■ Work item:
Extract each line from the entries below that has the string "antibody" in it.

*** Records shown Section Begins ***

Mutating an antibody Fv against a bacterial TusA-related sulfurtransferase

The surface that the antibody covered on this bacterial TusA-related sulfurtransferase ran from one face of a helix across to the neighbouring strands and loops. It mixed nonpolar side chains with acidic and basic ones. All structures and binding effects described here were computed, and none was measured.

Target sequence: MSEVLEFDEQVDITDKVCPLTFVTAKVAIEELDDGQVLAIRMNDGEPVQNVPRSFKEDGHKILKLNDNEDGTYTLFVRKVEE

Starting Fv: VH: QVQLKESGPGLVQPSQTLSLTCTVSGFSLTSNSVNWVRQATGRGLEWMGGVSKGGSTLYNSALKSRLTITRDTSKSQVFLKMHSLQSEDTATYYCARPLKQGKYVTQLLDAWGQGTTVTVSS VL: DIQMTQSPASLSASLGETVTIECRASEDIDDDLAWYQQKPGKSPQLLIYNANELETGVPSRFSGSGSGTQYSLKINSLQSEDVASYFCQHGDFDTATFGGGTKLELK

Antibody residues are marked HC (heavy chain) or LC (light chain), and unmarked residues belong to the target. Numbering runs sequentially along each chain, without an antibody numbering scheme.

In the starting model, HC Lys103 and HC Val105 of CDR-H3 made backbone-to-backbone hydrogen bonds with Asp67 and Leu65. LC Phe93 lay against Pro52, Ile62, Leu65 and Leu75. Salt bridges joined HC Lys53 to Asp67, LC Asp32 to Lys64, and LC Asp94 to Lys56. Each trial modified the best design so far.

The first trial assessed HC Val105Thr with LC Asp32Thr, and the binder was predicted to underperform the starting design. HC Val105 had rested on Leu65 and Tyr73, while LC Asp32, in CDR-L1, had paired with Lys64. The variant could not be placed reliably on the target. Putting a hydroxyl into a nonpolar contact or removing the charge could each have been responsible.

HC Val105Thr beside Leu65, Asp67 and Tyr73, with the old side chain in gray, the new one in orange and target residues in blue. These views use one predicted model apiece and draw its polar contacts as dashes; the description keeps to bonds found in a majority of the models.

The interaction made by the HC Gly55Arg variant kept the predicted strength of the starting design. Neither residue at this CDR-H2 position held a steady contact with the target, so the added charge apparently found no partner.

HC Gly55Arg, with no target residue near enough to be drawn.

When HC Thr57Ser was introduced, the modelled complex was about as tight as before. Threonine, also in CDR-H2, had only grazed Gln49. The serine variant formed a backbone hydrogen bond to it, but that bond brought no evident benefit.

*** Records shown Section Ends ***
*** Records shown Section Begins ***

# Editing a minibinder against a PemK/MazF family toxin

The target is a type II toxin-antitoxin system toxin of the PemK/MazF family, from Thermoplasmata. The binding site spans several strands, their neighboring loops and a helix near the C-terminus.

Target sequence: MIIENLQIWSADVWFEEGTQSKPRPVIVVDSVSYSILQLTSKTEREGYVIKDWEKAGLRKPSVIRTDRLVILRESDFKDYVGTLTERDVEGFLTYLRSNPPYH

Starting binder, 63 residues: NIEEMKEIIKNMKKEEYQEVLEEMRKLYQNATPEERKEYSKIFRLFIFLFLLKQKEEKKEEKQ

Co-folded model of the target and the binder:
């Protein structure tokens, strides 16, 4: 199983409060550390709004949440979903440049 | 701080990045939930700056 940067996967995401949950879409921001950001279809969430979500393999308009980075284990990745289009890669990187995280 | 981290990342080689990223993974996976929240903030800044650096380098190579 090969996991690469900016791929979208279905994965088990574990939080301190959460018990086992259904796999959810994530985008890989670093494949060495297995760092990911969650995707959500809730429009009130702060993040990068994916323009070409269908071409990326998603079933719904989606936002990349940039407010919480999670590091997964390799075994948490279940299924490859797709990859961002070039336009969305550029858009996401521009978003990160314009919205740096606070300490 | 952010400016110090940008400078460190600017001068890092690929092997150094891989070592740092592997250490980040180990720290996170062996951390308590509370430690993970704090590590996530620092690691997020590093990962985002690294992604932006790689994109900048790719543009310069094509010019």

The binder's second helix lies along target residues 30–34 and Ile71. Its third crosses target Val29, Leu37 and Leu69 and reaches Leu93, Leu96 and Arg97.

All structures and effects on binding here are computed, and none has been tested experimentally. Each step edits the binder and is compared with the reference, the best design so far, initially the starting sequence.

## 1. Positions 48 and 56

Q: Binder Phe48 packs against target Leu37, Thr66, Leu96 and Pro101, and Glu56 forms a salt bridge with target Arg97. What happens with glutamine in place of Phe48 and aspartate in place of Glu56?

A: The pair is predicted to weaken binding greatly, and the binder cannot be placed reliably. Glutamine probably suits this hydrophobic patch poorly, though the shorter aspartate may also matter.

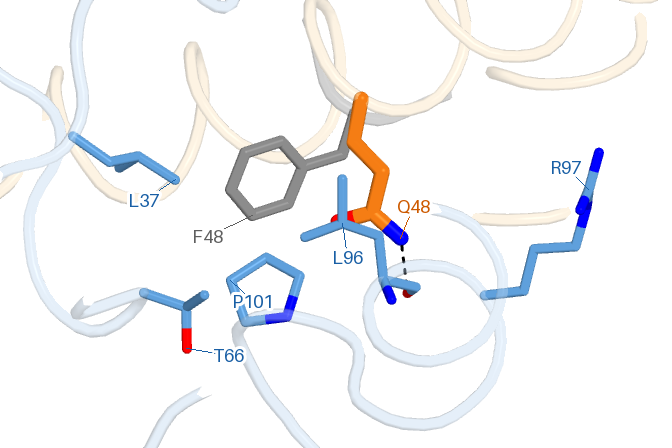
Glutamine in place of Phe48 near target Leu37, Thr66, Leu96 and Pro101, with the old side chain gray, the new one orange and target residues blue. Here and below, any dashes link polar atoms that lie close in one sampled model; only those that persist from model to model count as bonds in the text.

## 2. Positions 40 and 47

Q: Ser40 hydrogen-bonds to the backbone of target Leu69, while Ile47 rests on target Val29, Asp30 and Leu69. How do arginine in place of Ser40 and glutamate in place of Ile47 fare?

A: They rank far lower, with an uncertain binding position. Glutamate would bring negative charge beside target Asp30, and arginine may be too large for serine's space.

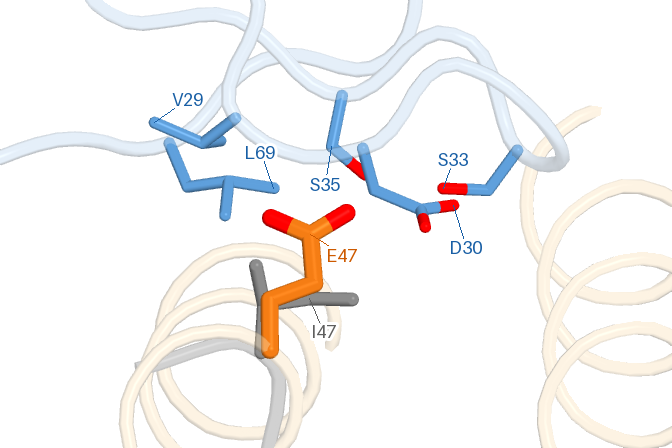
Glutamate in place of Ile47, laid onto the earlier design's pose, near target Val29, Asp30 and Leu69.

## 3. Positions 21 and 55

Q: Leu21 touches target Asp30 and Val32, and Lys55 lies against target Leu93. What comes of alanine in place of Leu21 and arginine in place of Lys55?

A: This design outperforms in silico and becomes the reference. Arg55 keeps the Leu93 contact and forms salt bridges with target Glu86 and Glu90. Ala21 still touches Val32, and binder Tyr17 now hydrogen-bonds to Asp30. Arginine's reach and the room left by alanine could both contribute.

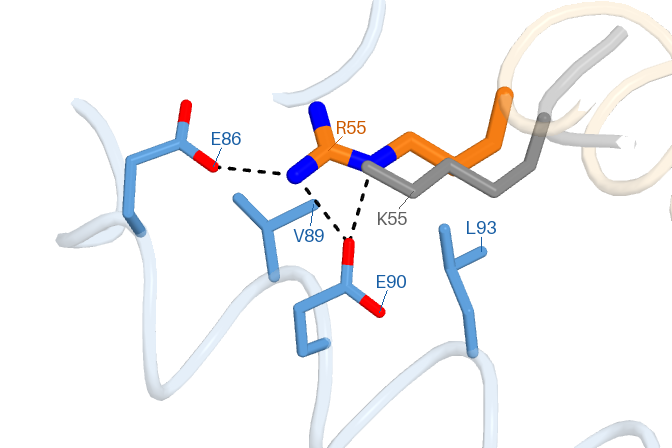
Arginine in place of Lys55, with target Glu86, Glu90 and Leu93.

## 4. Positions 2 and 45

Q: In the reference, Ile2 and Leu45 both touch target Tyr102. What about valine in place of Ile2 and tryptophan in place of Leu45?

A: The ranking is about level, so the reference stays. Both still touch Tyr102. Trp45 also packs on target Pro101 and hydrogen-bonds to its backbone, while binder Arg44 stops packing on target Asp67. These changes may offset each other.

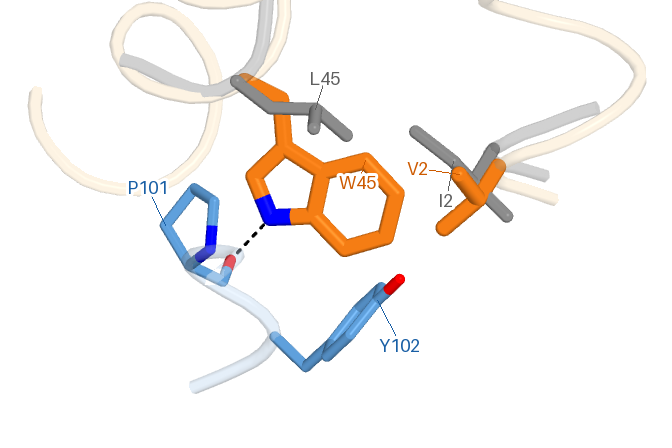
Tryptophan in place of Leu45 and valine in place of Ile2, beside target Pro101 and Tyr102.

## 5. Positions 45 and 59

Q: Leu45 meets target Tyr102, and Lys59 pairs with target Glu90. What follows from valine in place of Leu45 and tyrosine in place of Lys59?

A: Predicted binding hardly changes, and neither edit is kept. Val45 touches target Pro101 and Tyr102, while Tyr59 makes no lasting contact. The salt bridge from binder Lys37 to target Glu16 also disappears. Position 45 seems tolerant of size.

*** Records shown Section Ends ***
*** Records shown Section Begins ***

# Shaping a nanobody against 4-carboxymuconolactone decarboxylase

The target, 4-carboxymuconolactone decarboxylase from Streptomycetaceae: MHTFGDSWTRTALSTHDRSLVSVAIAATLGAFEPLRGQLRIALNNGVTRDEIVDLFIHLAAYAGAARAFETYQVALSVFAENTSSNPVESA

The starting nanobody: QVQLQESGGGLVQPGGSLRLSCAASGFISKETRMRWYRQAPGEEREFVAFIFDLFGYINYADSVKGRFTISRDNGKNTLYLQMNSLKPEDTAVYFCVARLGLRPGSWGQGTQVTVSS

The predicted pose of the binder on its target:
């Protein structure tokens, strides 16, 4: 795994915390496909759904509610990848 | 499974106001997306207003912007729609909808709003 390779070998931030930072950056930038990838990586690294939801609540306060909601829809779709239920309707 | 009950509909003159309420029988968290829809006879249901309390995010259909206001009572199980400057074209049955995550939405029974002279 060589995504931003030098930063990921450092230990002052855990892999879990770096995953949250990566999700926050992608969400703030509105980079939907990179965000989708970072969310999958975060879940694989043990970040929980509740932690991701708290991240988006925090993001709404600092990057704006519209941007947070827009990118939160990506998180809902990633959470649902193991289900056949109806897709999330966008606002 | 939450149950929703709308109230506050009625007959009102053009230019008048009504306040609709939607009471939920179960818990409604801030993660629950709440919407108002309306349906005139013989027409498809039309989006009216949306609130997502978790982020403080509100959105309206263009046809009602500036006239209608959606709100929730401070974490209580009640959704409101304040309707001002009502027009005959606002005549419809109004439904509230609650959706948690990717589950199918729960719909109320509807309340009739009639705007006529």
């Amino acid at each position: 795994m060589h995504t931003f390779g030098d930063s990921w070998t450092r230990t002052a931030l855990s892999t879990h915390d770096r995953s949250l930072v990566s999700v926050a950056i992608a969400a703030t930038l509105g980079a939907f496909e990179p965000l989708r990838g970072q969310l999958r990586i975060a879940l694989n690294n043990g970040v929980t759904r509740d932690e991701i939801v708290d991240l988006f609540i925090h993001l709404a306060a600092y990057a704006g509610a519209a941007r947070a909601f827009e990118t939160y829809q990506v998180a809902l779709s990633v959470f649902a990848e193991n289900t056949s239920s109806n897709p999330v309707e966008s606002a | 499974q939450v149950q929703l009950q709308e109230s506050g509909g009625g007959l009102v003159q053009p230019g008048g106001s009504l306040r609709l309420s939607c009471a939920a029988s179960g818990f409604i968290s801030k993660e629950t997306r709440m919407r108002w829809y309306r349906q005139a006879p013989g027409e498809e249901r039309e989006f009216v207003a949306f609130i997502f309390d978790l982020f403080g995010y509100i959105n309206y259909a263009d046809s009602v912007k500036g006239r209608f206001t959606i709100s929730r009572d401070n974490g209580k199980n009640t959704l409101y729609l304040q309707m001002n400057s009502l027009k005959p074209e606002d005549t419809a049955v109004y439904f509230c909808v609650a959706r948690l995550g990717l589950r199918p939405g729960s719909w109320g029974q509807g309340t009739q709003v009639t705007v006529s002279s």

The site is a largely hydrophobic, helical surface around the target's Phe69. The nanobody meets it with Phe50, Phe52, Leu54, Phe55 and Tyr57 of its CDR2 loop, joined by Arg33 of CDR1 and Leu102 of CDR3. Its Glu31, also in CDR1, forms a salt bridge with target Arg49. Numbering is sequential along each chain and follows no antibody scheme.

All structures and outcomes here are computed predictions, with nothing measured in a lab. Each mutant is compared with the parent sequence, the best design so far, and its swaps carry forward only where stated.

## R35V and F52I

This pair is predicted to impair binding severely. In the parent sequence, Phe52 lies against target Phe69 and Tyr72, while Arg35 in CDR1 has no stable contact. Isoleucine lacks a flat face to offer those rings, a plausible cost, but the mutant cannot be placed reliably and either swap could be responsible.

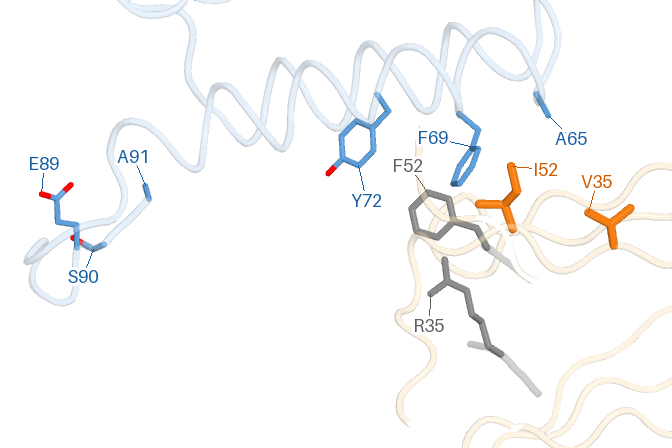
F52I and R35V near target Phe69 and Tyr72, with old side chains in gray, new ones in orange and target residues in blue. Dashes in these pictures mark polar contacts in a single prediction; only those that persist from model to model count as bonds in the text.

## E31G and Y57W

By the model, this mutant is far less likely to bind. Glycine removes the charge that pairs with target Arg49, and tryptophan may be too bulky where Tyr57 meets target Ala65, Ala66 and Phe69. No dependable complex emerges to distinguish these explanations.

*** Records shown Section Ends ***

■ Response area:
Mutating an antibody Fv against a bacterial TusA-related sulfurtransferase
The surface that the antibody covered on this bacterial TusA-related sulfurtransferase ran from one face of a helix across to the neighbouring strands and loops. It mixed nonpolar side chains with acidic and basic ones. All structures and binding effects described here were computed, and none was measured.
Antibody residues are marked HC (heavy chain) or LC (light chain), and unmarked residues belong to the target. Numbering runs sequentially along each chain, without an antibody numbering scheme.
The site is a largely hydrophobic, helical surface around the target's Phe69. The nanobody meets it with Phe50, Phe52, Leu54, Phe55 and Tyr57 of its CDR2 loop, joined by Arg33 of CDR1 and Leu102 of CDR3. Its Glu31, also in CDR1, forms a salt bridge with target Arg49. Numbering is sequential along each chain and follows no antibody scheme.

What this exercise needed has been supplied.